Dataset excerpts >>

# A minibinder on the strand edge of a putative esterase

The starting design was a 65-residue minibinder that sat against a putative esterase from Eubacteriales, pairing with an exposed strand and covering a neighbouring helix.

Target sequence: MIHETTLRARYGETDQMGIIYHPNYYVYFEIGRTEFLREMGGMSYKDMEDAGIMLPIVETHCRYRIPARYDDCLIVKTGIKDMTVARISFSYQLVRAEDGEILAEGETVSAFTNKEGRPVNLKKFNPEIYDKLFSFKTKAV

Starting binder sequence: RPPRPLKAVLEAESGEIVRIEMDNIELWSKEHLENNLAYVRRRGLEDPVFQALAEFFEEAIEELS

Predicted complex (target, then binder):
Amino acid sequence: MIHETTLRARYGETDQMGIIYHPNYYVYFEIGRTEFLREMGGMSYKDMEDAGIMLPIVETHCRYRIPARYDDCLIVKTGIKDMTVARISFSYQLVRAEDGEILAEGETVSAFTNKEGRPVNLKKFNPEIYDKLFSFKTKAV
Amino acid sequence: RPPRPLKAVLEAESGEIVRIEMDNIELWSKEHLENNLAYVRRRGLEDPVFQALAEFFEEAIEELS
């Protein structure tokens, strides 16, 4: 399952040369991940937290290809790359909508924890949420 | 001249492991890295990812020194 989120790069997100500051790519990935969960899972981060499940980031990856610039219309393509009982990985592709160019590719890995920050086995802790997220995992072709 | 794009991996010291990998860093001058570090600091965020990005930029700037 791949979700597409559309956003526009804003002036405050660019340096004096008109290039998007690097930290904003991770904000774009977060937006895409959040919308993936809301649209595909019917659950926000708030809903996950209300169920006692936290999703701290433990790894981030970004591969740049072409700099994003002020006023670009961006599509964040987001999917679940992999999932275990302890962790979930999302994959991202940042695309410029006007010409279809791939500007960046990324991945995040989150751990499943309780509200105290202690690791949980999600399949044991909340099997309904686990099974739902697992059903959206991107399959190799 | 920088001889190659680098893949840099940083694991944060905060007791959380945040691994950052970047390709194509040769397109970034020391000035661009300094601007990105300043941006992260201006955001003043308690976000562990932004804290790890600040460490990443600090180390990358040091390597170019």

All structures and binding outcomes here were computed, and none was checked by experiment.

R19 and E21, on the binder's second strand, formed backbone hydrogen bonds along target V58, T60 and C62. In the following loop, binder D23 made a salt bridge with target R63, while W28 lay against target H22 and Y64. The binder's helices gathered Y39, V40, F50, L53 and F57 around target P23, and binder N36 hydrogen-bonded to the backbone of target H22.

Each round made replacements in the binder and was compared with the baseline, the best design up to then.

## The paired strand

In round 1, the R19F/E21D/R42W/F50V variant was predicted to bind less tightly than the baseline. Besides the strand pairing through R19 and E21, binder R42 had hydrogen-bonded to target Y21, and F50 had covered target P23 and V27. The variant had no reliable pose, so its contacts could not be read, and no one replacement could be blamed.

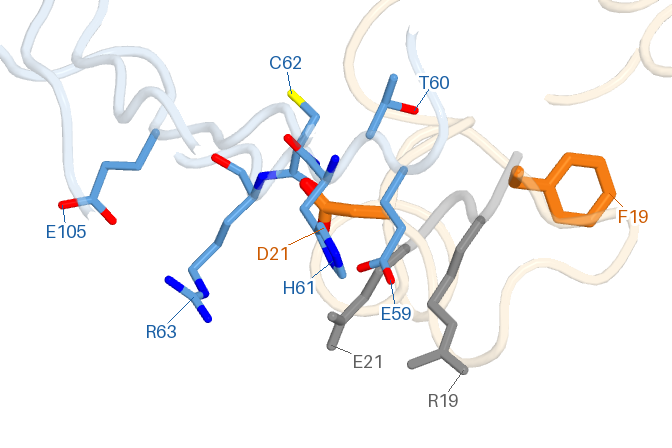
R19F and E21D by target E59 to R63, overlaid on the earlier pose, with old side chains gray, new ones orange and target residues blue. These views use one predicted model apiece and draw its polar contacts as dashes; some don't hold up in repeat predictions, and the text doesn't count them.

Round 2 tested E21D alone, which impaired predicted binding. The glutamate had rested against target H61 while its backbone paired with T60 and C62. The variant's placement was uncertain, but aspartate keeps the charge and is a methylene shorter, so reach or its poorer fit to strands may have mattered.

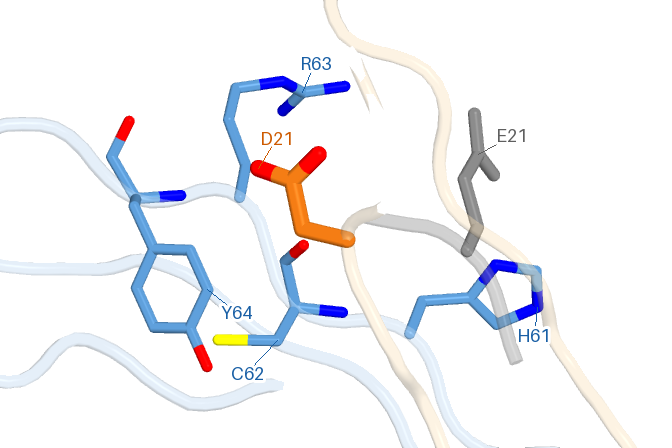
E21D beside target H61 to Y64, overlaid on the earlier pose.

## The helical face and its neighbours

WHAT IS REQUIRED >> Using the data above, give again exactly the lines starting at the one holding "R19 and E21, on" and ending at the one holding "R19F and E21D", inclusive, and nothing more. Omit the pictures.

COMPLETED TASK >>
R19 and E21, on the binder's second strand, formed backbone hydrogen bonds along target V58, T60 and C62. In the following loop, binder D23 made a salt bridge with target R63, while W28 lay against target H22 and Y64. The binder's helices gathered Y39, V40, F50, L53 and F57 around target P23, and binder N36 hydrogen-bonded to the backbone of target H22.

Each round made replacements in the binder and was compared with the baseline, the best design up to then.

## The paired strand

In round 1, the R19F/E21D/R42W/F50V variant was predicted to bind less tightly than the baseline. Besides the strand pairing through R19 and E21, binder R42 had hydrogen-bonded to target Y21, and F50 had covered target P23 and V27. The variant had no reliable pose, so its contacts could not be read, and no one replacement could be blamed.

R19F and E21D by target E59 to R63, overlaid on the earlier pose, with old side chains gray, new ones orange and target residues blue. These views use one predicted model apiece and draw its polar contacts as dashes; some don't hold up in repeat predictions, and the text doesn't count them.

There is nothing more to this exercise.